Sometimes this annoying habit of mine to have to finish books can be rewarding. I would have never finished The Hunger Games if I didn't feel guilty about not finishing a book my sister actually loved. Because as much as I love that book now, the first few chapters are bloody AWFUL.
It even took me awhile to get into The Knife of Never Letting Go, the first book in Patrick Ness' Chaos Walking Trilogy that I finally finished this afternoon. I ended up absolutely loving the novel and expected to fly through the series to see how it all ended. The second novel, The Ask and the Answer, wasn't horrible, but it lacked the power of the first, most likely because not much could have lived up to the amazing cliffhanger that ended the first. But the third, Monsters of Men, was just.plain.brutal.
If I wasn't so invested in finding out how the war in the series came to an end, this might have been the first book I've been able to read halfway through and forget about. But I decided not to let myself eat breakfast this morning until I finished it so I could clear my curiosity and take the book of my "Shelfari Reading Now" section of my digital bookshelf. Crazy? Yes. Effective? Yes.
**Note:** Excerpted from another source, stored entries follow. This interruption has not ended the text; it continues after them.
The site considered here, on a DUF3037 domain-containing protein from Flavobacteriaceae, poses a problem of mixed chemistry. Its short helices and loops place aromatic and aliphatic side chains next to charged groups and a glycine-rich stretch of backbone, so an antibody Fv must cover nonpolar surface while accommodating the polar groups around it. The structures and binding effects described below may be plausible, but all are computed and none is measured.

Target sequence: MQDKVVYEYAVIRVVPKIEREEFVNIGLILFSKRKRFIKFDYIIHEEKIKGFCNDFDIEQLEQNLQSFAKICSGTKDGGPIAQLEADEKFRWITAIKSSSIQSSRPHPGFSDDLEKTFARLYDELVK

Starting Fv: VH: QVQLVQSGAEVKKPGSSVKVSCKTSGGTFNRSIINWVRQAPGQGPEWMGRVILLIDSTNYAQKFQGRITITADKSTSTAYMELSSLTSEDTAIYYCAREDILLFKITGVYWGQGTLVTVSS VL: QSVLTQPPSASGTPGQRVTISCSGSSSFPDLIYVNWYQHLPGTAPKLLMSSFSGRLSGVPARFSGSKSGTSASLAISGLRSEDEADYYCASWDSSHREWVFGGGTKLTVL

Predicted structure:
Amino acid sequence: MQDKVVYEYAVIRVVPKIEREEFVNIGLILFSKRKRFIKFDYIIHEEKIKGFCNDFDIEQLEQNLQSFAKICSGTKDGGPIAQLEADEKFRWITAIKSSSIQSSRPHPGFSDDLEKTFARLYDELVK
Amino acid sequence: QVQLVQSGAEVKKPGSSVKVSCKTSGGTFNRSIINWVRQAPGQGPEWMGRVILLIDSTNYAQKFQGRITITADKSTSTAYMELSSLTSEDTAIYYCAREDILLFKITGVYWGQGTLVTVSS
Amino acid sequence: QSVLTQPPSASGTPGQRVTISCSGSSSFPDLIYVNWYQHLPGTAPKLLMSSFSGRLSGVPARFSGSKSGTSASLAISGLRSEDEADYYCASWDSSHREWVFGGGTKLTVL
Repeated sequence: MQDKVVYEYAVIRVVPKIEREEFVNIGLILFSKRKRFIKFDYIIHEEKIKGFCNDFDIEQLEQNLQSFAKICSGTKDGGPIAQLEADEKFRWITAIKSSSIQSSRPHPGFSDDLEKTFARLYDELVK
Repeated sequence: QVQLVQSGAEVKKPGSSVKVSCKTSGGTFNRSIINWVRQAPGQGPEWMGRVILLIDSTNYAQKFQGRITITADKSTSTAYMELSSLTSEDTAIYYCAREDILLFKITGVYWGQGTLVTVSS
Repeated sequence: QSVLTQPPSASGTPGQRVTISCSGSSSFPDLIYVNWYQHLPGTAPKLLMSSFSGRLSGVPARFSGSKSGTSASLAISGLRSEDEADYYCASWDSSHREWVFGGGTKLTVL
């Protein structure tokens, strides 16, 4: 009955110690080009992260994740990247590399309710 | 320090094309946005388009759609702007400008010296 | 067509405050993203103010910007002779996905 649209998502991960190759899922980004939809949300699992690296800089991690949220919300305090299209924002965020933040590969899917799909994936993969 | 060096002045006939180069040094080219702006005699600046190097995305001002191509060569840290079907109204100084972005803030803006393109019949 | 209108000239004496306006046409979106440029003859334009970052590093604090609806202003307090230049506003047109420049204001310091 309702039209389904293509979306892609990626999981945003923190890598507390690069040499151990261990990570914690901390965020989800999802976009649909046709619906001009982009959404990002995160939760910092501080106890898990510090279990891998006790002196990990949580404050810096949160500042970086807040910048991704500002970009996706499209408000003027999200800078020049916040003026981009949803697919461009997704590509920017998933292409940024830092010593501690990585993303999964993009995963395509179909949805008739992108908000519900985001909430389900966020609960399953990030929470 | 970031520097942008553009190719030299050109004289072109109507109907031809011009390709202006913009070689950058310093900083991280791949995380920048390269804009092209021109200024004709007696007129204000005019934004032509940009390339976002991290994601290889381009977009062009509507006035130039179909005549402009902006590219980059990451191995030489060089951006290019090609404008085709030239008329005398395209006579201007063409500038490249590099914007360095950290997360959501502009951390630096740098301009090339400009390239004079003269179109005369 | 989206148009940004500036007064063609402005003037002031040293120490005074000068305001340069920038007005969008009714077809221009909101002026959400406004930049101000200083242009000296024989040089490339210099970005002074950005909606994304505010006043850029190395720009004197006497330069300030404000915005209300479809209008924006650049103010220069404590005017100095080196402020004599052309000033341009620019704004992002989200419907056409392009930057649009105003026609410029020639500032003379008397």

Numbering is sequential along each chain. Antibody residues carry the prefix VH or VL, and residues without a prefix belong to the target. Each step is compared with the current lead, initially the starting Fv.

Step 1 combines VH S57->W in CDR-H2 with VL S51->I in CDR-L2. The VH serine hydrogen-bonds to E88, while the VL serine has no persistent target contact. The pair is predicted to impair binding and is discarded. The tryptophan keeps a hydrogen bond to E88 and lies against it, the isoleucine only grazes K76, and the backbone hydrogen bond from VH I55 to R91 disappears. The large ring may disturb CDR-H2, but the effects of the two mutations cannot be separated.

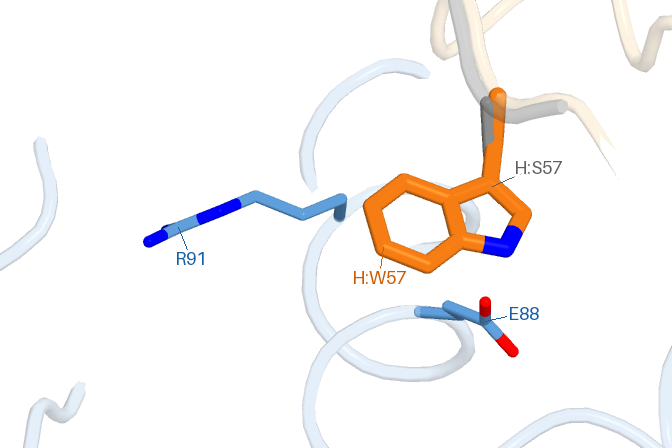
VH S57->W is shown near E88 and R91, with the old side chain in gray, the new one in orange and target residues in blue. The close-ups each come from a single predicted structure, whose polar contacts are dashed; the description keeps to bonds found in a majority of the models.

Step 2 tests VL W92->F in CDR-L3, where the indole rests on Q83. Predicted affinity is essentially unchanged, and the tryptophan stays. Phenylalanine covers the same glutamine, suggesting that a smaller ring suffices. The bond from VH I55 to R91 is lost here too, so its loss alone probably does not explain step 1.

The first book had a disjointed first person perspective through the main character's "Noise" which enabled the reader and other characters to know his every thought. The second added the perspective of a girl, without noise, to give voice to another side of the war. It was a little busy, but the book worked. This last one added in yet another voice, and through that voice, another who could hear everyone's voice. Confusing? Yes. Eventually the book reached a point where every perspective seemed to be saying the same thing over and over and instead of adding drama and intensity, added redundancy.
Will young adults love it though? Most likely. It still maintains the theme of instant information, which speaks loudly to them as it's almost all they know. It has adventure, love, betrayal, mind control, fighting, etc. It's like the Princess Bride without the sarcasm and sword fights. So it's nowhere near as good, but it'll get the job done.